Some contention is made .in behalf of Larson rested upon the theory that the disclaimer of warranty was by the feed mills brought to his attention too late; that is, after the making of his contract for the purchase of the spring rye, invoking the law as announced in Edgar v. Breck & Sons Corporation, 172 Mass. 581, 52 N. E. 1083; Moorhead v. Minneapolis Seed Co., 139 Minn. 11, 165 N. W. 484; Ward v. Valker, 44 N. D. 598, 176 N. W. 129, and Davis v. Ferguson Seed Farms, 255 S. W. (Tex. Civ.

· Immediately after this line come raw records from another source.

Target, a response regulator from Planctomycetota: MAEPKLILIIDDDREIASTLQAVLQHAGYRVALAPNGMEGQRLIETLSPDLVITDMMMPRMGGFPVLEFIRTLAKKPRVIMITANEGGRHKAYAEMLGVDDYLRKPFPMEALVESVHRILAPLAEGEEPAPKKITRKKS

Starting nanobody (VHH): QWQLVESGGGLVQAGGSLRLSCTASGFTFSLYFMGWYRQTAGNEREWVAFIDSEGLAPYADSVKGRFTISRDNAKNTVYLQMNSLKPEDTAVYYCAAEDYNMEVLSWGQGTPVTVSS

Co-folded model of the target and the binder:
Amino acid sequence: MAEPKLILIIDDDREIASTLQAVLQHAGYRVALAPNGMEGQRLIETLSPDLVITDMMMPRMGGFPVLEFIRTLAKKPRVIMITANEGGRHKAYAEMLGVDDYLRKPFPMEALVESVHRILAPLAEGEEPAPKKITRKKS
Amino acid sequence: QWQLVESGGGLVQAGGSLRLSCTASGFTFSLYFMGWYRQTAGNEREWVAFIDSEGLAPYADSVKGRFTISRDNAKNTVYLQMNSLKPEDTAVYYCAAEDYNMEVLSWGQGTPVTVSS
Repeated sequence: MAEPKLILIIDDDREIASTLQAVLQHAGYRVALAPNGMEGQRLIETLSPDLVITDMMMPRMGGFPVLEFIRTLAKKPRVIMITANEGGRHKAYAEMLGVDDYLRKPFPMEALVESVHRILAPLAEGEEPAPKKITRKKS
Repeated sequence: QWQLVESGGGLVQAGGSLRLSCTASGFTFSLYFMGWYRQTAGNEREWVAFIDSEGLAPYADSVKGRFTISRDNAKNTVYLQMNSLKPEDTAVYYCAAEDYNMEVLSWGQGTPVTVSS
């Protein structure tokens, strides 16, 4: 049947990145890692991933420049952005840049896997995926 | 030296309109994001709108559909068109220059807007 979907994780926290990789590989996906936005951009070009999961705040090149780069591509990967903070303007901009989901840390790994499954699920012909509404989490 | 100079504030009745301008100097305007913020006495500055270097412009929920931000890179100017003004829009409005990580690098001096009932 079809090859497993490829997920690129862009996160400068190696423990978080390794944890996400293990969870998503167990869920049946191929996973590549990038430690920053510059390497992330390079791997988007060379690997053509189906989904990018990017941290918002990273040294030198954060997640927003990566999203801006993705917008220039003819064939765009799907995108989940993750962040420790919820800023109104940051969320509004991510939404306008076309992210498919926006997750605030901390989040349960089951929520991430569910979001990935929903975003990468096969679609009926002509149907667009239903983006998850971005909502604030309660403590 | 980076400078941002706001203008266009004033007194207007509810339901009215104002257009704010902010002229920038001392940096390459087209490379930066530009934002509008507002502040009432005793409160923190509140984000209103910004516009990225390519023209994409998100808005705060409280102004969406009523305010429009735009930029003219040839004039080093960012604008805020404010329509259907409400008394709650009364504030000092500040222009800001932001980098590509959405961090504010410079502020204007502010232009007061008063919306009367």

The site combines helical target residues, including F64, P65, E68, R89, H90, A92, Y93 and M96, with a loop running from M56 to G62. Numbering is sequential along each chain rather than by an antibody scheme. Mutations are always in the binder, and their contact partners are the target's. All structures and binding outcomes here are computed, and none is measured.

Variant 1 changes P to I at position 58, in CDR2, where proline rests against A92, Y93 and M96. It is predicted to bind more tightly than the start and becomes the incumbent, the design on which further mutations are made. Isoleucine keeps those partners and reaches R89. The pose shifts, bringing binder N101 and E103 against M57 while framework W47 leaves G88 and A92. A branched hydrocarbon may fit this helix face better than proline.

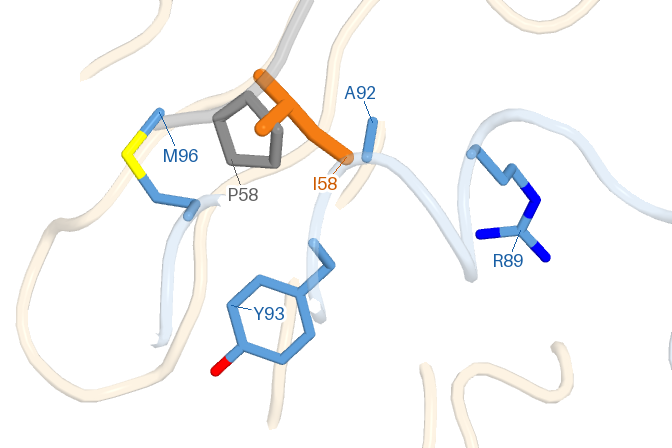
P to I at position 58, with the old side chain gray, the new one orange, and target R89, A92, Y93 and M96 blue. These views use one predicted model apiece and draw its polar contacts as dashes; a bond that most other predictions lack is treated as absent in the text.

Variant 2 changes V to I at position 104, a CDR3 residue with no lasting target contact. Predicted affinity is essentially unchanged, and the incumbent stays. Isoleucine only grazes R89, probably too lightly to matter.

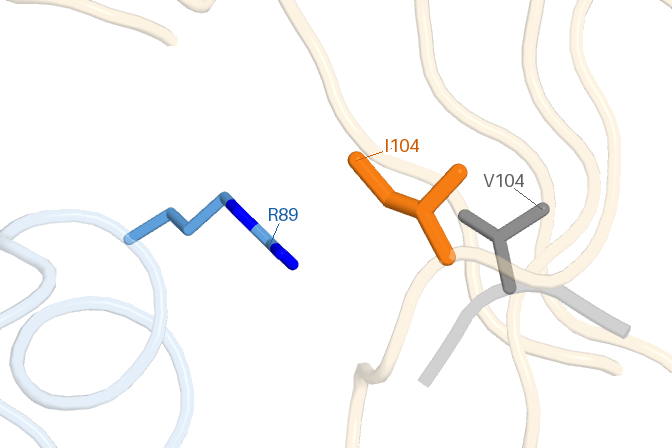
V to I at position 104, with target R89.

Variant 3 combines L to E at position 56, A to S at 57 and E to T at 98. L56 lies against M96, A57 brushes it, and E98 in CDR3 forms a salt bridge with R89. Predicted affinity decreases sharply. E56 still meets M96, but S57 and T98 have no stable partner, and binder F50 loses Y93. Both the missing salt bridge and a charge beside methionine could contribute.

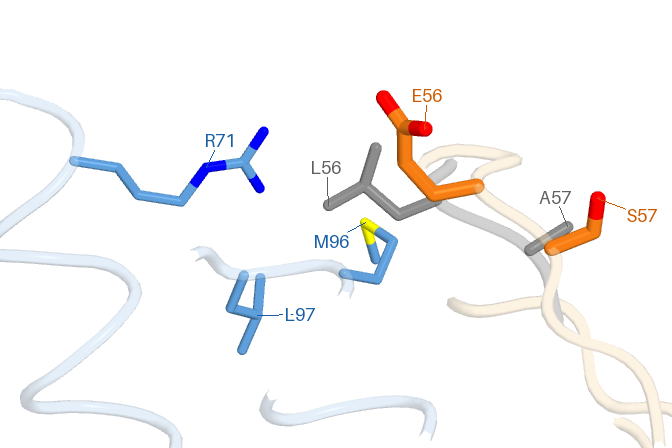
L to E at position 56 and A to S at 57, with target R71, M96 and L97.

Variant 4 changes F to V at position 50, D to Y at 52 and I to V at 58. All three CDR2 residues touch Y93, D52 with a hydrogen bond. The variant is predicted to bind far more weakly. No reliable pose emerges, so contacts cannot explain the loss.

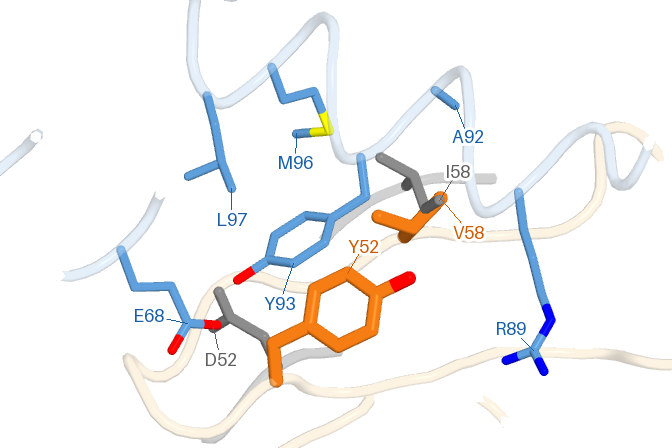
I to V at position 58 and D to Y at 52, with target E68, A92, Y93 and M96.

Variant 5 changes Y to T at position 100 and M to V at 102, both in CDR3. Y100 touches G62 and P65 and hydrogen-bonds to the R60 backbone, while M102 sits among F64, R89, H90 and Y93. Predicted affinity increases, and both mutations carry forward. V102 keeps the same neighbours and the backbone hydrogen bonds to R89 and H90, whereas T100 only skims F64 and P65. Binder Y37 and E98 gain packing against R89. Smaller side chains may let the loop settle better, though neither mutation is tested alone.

App.) 655; holding, in substance, that a disclaimer of warranty made after the making of a sale contract, complete in itself, will not avail the vendor to relieve him from warranties, express or implied, embodied therein. Our decision in Seattle Seed Co. v. Fujimori, 79 Wash. 123, 139 Pac. 866, in view of its particular facts, we think, is not out of harmony with this view. However that may be, Larson finally simultaneously acquiesced in the-sale contract between him and the feed mills, and in the manner of its performance, when he received the shipment of the rye at Loon Lake. That was, it seems to us, under the circumstances here shown, the ultimate making of the sale contract. Attention has been called to our decision in Jolly v. Blackwell & Co., 122 Wash. 620, 211 Pac. 748, where there was drawn in question a disclaimer of warranty, not as to description or kind, but only as to quality; it being a printed disclaimer of warranty put in each sack of seed by the seed company which put up the seed in the sacks for sale, and which company was not a party to the action, nor was it the seller of the seed to the plaintiff. Holding that such disclaimer of warranty could not avail the defendant company, the actual vendor of the seed, it having made no disclaimer of warranty, Judge Holcomb, speaking for the court, said:

“Had respondent itself placed such disclaimer, or notice of non-warranty, on and in the hags, as was placed thereon and therein by the Spokane Seed Company, from whom it bought, there might be no question but that appellants must have taken the grain without any warranty that it would prove true to name. But appellants did not purchase from, or contract with, the Spokane Seed Company. They saw the label which said the rye was seed rye for spring. The seed was not defective in any respect except that it was fall rye instead of spring rye, and would not produce a crop when sown in the spring. This the appellants were unable to discover by an inspection. No disclaimer was made by respondent. The only disclaimer shown in the case is made by a stranger to the contract and to the suit.”

That decision, we think, is of no controlling force in this case. We conclude that the feed mills, under the circumstances here appearing, have not been shown to be legally liable to Larson.

The judgment is affirmed.

Mackintosh, C. J., Tolman, and Askren, JJ., concur.